有記者要求高原當場為大家表演一個節目,高原拿求助的眼神看着胡軍,胡軍也不知道從拿弄了一把破結他,遞給高原,高原抱着結他微笑着,片刻,他開始彈起了那個我熟悉的旋律,並且輕輕地哼唱起來,那一瞬間,許多年前的高原又一次回到我的眼前。

許多年前,他和幾個大學的同學在夏天的黃昏跑到北大西門的一塊空地上,穿着前胸或者後背的地方印着「別理我,煩著呢!」或是「沒錢,別愛我!」的大紅字的泛黃的白色背心,一張張瘦骨嶙峋像剛挨過飢荒似的臉,只有眼睛裏面閃爍著悸動的光芒,他們沒完沒了對着那些過往的美麗的姑娘深情地高歌:夢裏的天空很藍,我就躺在你睫毛下,夢裏的日子很忙,我就開始想要回家,在那片堇色的山坡,我要埋下我所有的歌,等待着終於有一天我們在時間穿梭…………

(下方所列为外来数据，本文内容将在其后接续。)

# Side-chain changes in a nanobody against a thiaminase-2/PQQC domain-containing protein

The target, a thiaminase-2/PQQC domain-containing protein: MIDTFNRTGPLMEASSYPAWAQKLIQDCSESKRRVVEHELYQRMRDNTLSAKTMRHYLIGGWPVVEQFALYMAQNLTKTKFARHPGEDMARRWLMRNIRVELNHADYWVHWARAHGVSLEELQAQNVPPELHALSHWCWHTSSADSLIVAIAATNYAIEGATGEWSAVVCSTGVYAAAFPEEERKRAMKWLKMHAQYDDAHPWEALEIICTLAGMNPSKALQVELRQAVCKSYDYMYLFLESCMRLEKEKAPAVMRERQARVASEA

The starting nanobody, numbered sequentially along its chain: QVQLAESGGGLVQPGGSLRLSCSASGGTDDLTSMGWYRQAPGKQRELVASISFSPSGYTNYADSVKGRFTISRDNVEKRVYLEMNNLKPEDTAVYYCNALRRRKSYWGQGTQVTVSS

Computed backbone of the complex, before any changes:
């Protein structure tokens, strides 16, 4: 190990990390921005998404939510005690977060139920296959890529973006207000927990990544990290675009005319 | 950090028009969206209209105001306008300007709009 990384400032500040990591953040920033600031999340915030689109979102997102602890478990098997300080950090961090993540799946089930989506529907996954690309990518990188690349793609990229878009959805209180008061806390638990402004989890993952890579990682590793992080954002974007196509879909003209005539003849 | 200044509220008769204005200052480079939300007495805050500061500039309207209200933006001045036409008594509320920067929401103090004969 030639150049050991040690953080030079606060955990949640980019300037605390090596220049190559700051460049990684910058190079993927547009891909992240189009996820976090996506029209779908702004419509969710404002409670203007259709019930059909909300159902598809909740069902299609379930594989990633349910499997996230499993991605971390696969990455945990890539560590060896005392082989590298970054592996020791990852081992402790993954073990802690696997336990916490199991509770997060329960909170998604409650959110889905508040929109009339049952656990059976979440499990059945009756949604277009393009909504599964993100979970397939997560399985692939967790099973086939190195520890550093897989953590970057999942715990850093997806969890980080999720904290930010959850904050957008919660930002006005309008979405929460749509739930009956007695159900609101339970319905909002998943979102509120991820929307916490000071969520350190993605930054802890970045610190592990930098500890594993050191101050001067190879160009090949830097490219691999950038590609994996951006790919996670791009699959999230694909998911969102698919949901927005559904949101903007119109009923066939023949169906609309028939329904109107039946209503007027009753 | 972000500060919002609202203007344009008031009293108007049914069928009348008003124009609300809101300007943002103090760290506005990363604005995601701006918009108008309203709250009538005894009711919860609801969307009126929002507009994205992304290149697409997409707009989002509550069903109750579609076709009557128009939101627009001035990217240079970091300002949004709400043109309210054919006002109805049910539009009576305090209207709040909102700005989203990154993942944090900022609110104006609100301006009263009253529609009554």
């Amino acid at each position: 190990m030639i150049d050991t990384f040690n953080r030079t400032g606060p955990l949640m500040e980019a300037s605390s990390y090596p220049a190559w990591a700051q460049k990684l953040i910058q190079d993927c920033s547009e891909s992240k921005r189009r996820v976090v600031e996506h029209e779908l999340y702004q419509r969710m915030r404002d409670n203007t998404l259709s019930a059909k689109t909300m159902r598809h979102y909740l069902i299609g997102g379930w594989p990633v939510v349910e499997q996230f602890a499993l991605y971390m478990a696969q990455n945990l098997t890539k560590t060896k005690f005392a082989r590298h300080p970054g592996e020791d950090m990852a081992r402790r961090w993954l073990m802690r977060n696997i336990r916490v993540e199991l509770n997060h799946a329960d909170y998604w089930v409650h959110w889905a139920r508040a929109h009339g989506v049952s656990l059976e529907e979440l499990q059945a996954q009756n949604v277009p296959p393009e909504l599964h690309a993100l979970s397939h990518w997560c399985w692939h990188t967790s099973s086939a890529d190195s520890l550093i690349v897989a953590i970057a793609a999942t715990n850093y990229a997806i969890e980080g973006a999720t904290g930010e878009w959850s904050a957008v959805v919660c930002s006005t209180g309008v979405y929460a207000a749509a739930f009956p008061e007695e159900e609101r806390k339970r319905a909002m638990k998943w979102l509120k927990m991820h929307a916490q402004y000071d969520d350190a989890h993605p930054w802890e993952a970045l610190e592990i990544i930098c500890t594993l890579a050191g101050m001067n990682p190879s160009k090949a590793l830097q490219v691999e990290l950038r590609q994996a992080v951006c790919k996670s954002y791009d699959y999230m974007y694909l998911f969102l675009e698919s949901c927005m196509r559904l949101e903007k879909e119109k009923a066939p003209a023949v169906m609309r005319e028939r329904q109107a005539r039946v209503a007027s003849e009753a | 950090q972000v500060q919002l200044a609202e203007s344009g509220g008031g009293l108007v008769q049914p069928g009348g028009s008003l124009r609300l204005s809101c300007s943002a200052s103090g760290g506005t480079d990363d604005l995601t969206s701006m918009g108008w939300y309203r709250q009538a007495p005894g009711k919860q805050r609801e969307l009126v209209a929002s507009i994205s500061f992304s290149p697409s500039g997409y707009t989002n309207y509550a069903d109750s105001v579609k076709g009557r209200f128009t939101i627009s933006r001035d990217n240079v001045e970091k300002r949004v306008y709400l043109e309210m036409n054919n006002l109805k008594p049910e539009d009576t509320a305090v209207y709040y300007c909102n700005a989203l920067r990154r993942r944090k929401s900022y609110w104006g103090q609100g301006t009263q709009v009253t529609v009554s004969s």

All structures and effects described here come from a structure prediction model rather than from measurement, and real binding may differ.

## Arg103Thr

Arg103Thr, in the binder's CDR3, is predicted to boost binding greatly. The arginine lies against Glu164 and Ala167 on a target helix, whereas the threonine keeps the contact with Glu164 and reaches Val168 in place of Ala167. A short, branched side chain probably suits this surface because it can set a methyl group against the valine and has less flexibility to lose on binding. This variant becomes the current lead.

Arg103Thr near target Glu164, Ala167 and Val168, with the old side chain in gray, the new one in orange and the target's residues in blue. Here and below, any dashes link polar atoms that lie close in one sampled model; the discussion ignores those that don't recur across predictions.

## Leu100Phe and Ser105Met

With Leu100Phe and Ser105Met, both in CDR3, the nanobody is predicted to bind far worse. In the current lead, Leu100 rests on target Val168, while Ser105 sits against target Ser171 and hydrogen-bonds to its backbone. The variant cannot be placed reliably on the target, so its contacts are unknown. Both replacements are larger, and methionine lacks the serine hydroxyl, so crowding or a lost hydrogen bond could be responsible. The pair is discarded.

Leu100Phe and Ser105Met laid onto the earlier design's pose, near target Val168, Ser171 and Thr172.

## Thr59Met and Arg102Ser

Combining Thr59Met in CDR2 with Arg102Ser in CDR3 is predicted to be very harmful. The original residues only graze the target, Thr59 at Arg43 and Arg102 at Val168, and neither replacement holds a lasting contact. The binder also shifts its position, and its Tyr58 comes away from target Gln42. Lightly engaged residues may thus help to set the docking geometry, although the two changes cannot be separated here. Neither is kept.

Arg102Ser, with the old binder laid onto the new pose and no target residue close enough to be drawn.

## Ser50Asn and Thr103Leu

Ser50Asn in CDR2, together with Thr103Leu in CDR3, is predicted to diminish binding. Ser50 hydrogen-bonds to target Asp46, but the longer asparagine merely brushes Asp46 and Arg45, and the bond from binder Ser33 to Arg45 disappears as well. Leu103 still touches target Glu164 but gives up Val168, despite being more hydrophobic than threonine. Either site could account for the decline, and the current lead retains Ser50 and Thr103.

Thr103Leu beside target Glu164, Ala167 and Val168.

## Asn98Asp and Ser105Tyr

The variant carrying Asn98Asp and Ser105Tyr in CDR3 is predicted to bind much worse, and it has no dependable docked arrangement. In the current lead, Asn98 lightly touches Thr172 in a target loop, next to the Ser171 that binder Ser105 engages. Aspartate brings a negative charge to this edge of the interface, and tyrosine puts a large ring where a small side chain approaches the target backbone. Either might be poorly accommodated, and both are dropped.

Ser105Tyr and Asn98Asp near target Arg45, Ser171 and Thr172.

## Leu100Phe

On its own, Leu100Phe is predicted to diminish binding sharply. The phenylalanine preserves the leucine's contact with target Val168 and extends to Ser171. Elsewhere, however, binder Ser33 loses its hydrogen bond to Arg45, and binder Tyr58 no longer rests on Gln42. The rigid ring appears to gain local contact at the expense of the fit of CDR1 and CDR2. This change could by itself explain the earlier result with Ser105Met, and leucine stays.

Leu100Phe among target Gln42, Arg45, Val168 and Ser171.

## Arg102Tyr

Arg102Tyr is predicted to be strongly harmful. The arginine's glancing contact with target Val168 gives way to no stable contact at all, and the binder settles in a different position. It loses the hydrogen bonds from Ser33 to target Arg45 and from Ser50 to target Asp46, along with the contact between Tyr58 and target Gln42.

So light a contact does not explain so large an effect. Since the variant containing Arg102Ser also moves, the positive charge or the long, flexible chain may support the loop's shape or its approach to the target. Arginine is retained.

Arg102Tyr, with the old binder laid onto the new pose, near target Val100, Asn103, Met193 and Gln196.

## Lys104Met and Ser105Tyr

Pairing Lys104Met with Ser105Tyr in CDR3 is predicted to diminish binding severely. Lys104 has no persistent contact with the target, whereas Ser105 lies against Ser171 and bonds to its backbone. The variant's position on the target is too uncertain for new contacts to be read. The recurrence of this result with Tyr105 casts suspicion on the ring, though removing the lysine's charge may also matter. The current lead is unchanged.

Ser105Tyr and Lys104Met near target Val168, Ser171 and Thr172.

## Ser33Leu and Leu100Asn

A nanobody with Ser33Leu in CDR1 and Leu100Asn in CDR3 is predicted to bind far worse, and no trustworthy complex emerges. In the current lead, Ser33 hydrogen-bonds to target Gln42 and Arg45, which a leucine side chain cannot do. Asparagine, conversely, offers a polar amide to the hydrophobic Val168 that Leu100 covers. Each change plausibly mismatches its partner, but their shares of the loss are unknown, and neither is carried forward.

時至今日,那些花兒一樣綻放過的過往的姑娘都早已不知去向,只有我和高原在時間裏穿梭到了現在,穿梭到了今天崑崙飯店發佈會的現場。高原以及當年唱歌的那些小子們也早已褪去稚氣,然而那一雙雙悸動的眼睛,宛如天上的亘久的星辰,穿過紅塵的滾滾硝煙,閃爍在今天崑崙飯店的鎂光燈下,沒有絲毫的磨滅。